◆ **Activity**
Every line below from the one with "Structures and effects" through the one with "Problem: What happens" is to be repeated exactly, with no picture among them.

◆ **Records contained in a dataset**
----
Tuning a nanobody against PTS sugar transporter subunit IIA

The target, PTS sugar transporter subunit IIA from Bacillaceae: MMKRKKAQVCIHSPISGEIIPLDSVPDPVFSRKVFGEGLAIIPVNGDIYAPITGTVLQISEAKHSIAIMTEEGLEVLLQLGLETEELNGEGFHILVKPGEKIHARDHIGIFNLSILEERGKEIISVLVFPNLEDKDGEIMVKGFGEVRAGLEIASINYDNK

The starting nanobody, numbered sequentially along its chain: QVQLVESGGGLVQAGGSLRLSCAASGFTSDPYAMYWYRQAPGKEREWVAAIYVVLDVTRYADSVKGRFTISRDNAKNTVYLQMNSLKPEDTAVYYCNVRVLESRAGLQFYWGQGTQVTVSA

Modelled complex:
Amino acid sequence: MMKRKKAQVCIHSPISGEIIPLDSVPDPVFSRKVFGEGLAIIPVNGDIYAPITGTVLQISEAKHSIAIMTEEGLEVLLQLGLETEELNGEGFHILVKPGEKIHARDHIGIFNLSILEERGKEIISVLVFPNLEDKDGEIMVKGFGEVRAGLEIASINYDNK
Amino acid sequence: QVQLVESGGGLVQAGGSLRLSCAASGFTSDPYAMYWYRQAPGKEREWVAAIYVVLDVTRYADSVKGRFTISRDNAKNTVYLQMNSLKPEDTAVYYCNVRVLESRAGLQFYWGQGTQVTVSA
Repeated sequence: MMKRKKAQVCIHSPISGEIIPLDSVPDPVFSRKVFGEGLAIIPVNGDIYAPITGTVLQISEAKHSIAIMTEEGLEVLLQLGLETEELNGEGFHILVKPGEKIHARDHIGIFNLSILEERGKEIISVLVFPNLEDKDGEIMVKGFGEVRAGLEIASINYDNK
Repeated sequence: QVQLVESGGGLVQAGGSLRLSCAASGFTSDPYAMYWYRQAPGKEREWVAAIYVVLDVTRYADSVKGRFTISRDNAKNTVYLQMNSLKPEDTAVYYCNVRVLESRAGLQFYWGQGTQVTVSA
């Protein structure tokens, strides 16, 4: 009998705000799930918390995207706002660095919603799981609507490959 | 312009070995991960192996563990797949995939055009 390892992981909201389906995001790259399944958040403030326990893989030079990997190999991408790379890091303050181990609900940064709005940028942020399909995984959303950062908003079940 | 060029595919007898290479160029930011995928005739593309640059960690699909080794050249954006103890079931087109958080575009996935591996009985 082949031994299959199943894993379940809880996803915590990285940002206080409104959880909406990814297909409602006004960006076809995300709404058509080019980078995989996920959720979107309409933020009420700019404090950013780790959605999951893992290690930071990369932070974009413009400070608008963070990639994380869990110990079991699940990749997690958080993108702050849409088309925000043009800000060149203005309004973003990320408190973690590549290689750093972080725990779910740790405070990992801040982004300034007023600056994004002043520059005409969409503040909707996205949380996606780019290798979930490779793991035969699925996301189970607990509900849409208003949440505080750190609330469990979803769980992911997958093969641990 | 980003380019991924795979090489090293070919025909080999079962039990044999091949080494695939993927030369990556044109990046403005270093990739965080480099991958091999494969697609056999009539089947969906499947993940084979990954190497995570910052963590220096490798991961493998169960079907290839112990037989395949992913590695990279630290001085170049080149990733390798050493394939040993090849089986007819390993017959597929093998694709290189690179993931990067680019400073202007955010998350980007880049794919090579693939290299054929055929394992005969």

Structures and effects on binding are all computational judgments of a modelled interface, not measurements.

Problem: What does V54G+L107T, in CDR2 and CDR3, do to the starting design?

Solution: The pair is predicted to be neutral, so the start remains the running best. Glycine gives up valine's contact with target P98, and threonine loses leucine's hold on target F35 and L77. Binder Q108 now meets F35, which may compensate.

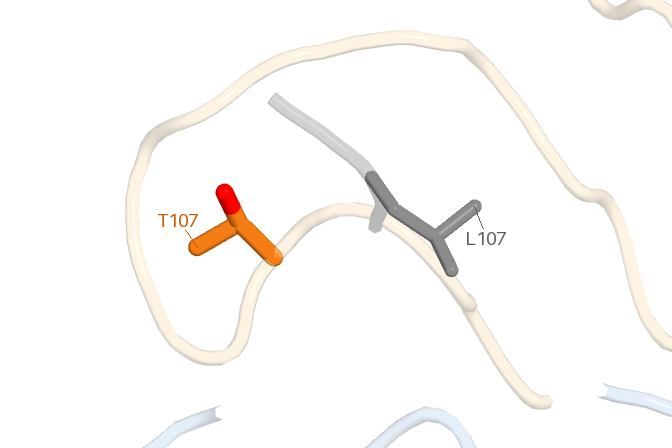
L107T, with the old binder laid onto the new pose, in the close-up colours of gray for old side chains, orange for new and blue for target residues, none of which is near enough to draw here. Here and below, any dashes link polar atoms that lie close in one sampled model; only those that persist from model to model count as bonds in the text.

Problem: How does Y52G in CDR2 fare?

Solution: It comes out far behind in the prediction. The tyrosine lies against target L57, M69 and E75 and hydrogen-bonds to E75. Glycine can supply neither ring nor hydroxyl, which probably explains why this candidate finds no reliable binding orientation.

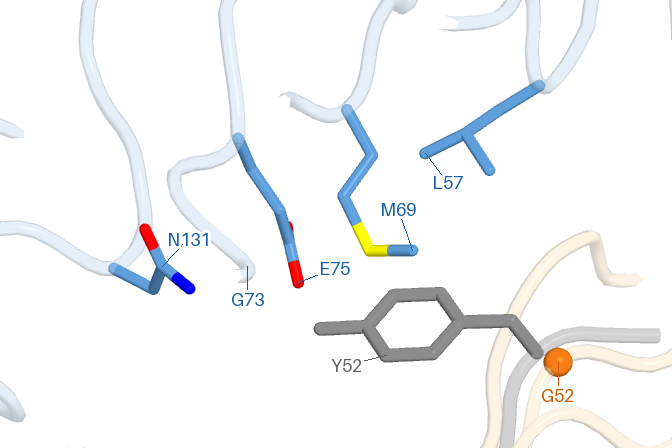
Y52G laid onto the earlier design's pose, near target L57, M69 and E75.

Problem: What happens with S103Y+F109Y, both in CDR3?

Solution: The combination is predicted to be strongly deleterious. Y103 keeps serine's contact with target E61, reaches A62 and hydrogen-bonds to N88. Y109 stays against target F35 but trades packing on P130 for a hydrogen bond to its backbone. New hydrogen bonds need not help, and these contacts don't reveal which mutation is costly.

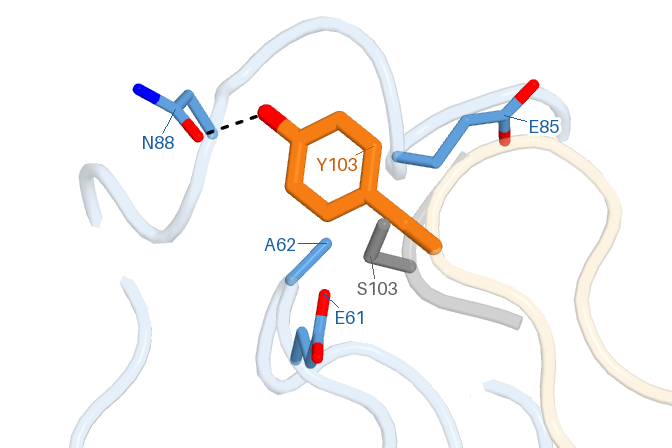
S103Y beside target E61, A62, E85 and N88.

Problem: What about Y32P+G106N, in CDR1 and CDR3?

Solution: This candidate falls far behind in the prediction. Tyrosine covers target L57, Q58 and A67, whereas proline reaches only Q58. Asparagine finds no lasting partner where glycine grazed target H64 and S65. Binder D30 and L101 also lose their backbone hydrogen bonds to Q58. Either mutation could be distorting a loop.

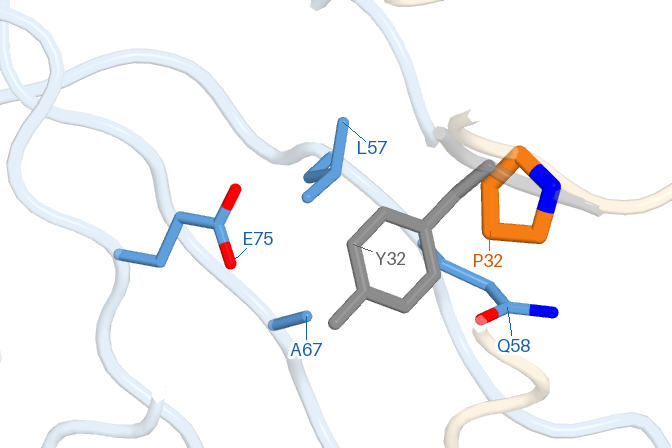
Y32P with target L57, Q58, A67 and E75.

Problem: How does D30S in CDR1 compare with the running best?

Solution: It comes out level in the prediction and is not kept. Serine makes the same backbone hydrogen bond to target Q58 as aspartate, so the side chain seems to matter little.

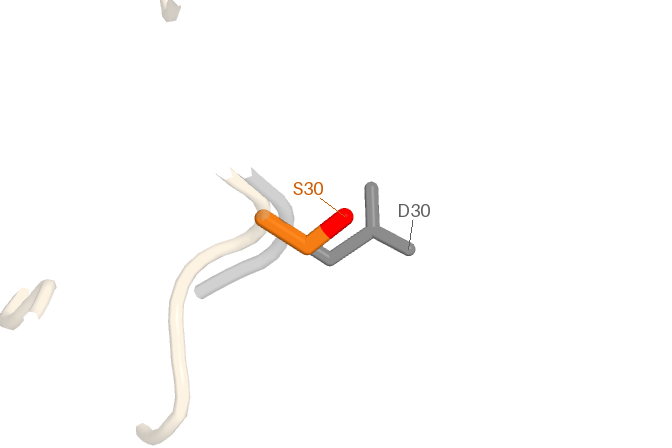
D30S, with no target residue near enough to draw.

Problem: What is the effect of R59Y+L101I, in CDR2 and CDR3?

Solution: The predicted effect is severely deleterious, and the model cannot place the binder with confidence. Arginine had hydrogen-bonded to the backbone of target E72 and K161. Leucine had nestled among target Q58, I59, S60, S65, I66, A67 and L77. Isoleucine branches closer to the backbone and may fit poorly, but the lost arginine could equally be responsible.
----
◆ **Answer box**
Structures and effects on binding are all computational judgments of a modelled interface, not measurements.

Problem: What does V54G+L107T, in CDR2 and CDR3, do to the starting design?

Solution: The pair is predicted to be neutral, so the start remains the running best. Glycine gives up valine's contact with target P98, and threonine loses leucine's hold on target F35 and L77. Binder Q108 now meets F35, which may compensate.

L107T, with the old binder laid onto the new pose, in the close-up colours of gray for old side chains, orange for new and blue for target residues, none of which is near enough to draw here. Here and below, any dashes link polar atoms that lie close in one sampled model; only those that persist from model to model count as bonds in the text.

Problem: How does Y52G in CDR2 fare?

Solution: It comes out far behind in the prediction. The tyrosine lies against target L57, M69 and E75 and hydrogen-bonds to E75. Glycine can supply neither ring nor hydroxyl, which probably explains why this candidate finds no reliable binding orientation.

Y52G laid onto the earlier design's pose, near target L57, M69 and E75.

Problem: What happens with S103Y+F109Y, both in CDR3?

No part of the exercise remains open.